__ACTIVITY__: Copy each entry below exactly. No images.

-------- MATERIAL SUPPLIED

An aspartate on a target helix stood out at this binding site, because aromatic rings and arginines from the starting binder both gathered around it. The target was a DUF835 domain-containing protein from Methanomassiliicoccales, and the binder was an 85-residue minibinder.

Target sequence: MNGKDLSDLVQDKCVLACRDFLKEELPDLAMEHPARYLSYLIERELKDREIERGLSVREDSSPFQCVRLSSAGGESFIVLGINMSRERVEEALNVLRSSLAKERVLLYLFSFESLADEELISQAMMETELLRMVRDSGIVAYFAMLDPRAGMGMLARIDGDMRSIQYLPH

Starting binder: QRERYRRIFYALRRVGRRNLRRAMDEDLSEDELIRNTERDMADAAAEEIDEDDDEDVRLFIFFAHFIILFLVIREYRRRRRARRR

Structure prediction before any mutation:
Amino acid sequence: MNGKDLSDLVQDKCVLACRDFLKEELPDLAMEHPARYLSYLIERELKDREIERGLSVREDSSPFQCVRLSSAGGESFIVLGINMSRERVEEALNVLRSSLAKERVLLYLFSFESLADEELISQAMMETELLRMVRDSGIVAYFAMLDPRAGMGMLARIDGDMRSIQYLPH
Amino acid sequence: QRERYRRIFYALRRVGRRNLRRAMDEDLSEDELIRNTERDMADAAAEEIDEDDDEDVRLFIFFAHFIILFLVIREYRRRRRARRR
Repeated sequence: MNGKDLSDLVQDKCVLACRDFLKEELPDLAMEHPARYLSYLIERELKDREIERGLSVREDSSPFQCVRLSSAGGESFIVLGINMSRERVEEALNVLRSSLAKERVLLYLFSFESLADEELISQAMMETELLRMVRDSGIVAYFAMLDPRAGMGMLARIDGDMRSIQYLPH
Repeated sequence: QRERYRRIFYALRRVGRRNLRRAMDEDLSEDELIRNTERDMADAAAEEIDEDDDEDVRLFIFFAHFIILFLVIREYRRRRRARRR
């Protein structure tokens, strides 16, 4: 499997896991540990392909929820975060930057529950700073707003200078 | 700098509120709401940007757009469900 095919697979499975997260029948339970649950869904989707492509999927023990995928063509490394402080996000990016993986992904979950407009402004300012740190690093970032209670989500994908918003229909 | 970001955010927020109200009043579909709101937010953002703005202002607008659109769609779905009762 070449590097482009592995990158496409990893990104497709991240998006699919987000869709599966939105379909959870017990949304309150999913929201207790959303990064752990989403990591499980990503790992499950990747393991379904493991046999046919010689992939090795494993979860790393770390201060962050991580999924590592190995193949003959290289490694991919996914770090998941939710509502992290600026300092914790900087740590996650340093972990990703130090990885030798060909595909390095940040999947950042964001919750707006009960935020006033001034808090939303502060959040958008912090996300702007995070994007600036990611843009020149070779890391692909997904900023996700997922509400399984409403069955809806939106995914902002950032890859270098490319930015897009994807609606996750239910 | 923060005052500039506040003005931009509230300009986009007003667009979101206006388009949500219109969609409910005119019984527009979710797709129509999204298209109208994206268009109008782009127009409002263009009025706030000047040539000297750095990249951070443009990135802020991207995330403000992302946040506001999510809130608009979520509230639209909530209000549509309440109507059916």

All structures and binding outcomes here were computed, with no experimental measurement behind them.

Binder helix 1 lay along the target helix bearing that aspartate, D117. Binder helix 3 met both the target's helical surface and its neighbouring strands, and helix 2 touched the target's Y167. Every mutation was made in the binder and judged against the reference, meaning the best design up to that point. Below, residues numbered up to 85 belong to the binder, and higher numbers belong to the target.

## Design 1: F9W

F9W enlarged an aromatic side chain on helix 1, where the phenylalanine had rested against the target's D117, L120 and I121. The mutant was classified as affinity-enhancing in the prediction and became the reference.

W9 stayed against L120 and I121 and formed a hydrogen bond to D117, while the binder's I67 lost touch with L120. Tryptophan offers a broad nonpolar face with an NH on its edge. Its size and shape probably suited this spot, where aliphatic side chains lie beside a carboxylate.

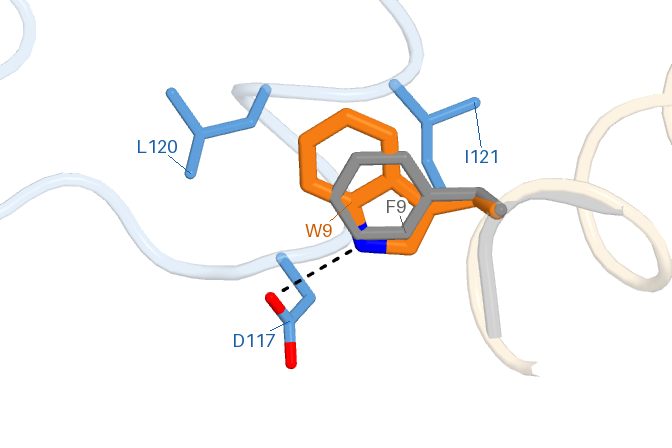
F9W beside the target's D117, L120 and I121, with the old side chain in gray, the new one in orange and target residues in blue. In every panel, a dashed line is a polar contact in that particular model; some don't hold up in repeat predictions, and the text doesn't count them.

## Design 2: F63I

----------------

__ANSWER TO THIS TASK__:
An aspartate on a target helix stood out at this binding site, because aromatic rings and arginines from the starting binder both gathered around it. The target was a DUF835 domain-containing protein from Methanomassiliicoccales, and the binder was an 85-residue minibinder.

Target sequence: MNGKDLSDLVQDKCVLACRDFLKEELPDLAMEHPARYLSYLIERELKDREIERGLSVREDSSPFQCVRLSSAGGESFIVLGINMSRERVEEALNVLRSSLAKERVLLYLFSFESLADEELISQAMMETELLRMVRDSGIVAYFAMLDPRAGMGMLARIDGDMRSIQYLPH

Starting binder: QRERYRRIFYALRRVGRRNLRRAMDEDLSEDELIRNTERDMADAAAEEIDEDDDEDVRLFIFFAHFIILFLVIREYRRRRRARRR

Structure prediction before any mutation:
Amino acid sequence: MNGKDLSDLVQDKCVLACRDFLKEELPDLAMEHPARYLSYLIERELKDREIERGLSVREDSSPFQCVRLSSAGGESFIVLGINMSRERVEEALNVLRSSLAKERVLLYLFSFESLADEELISQAMMETELLRMVRDSGIVAYFAMLDPRAGMGMLARIDGDMRSIQYLPH
Amino acid sequence: QRERYRRIFYALRRVGRRNLRRAMDEDLSEDELIRNTERDMADAAAEEIDEDDDEDVRLFIFFAHFIILFLVIREYRRRRRARRR
Repeated sequence: MNGKDLSDLVQDKCVLACRDFLKEELPDLAMEHPARYLSYLIERELKDREIERGLSVREDSSPFQCVRLSSAGGESFIVLGINMSRERVEEALNVLRSSLAKERVLLYLFSFESLADEELISQAMMETELLRMVRDSGIVAYFAMLDPRAGMGMLARIDGDMRSIQYLPH
Repeated sequence: QRERYRRIFYALRRVGRRNLRRAMDEDLSEDELIRNTERDMADAAAEEIDEDDDEDVRLFIFFAHFIILFLVIREYRRRRRARRR
């Protein structure tokens, strides 16, 4: 499997896991540990392909929820975060930057529950700073707003200078 | 700098509120709401940007757009469900 095919697979499975997260029948339970649950869904989707492509999927023990995928063509490394402080996000990016993986992904979950407009402004300012740190690093970032209670989500994908918003229909 | 970001955010927020109200009043579909709101937010953002703005202002607008659109769609779905009762 070449590097482009592995990158496409990893990104497709991240998006699919987000869709599966939105379909959870017990949304309150999913929201207790959303990064752990989403990591499980990503790992499950990747393991379904493991046999046919010689992939090795494993979860790393770390201060962050991580999924590592190995193949003959290289490694991919996914770090998941939710509502992290600026300092914790900087740590996650340093972990990703130090990885030798060909595909390095940040999947950042964001919750707006009960935020006033001034808090939303502060959040958008912090996300702007995070994007600036990611843009020149070779890391692909997904900023996700997922509400399984409403069955809806939106995914902002950032890859270098490319930015897009994807609606996750239910 | 923060005052500039506040003005931009509230300009986009007003667009979101206006388009949500219109969609409910005119019984527009979710797709129509999204298209109208994206268009109008782009127009409002263009009025706030000047040539000297750095990249951070443009990135802020991207995330403000992302946040506001999510809130608009979520509230639209909530209000549509309440109507059916």

All structures and binding outcomes here were computed, with no experimental measurement behind them.

Binder helix 1 lay along the target helix bearing that aspartate, D117. Binder helix 3 met both the target's helical surface and its neighbouring strands, and helix 2 touched the target's Y167. Every mutation was made in the binder and judged against the reference, meaning the best design up to that point. Below, residues numbered up to 85 belong to the binder, and higher numbers belong to the target.

## Design 1: F9W

F9W enlarged an aromatic side chain on helix 1, where the phenylalanine had rested against the target's D117, L120 and I121. The mutant was classified as affinity-enhancing in the prediction and became the reference.

W9 stayed against L120 and I121 and formed a hydrogen bond to D117, while the binder's I67 lost touch with L120. Tryptophan offers a broad nonpolar face with an NH on its edge. Its size and shape probably suited this spot, where aliphatic side chains lie beside a carboxylate.

F9W beside the target's D117, L120 and I121, with the old side chain in gray, the new one in orange and target residues in blue. In every panel, a dashed line is a polar contact in that particular model; some don't hold up in repeat predictions, and the text doesn't count them.

## Design 2: F63I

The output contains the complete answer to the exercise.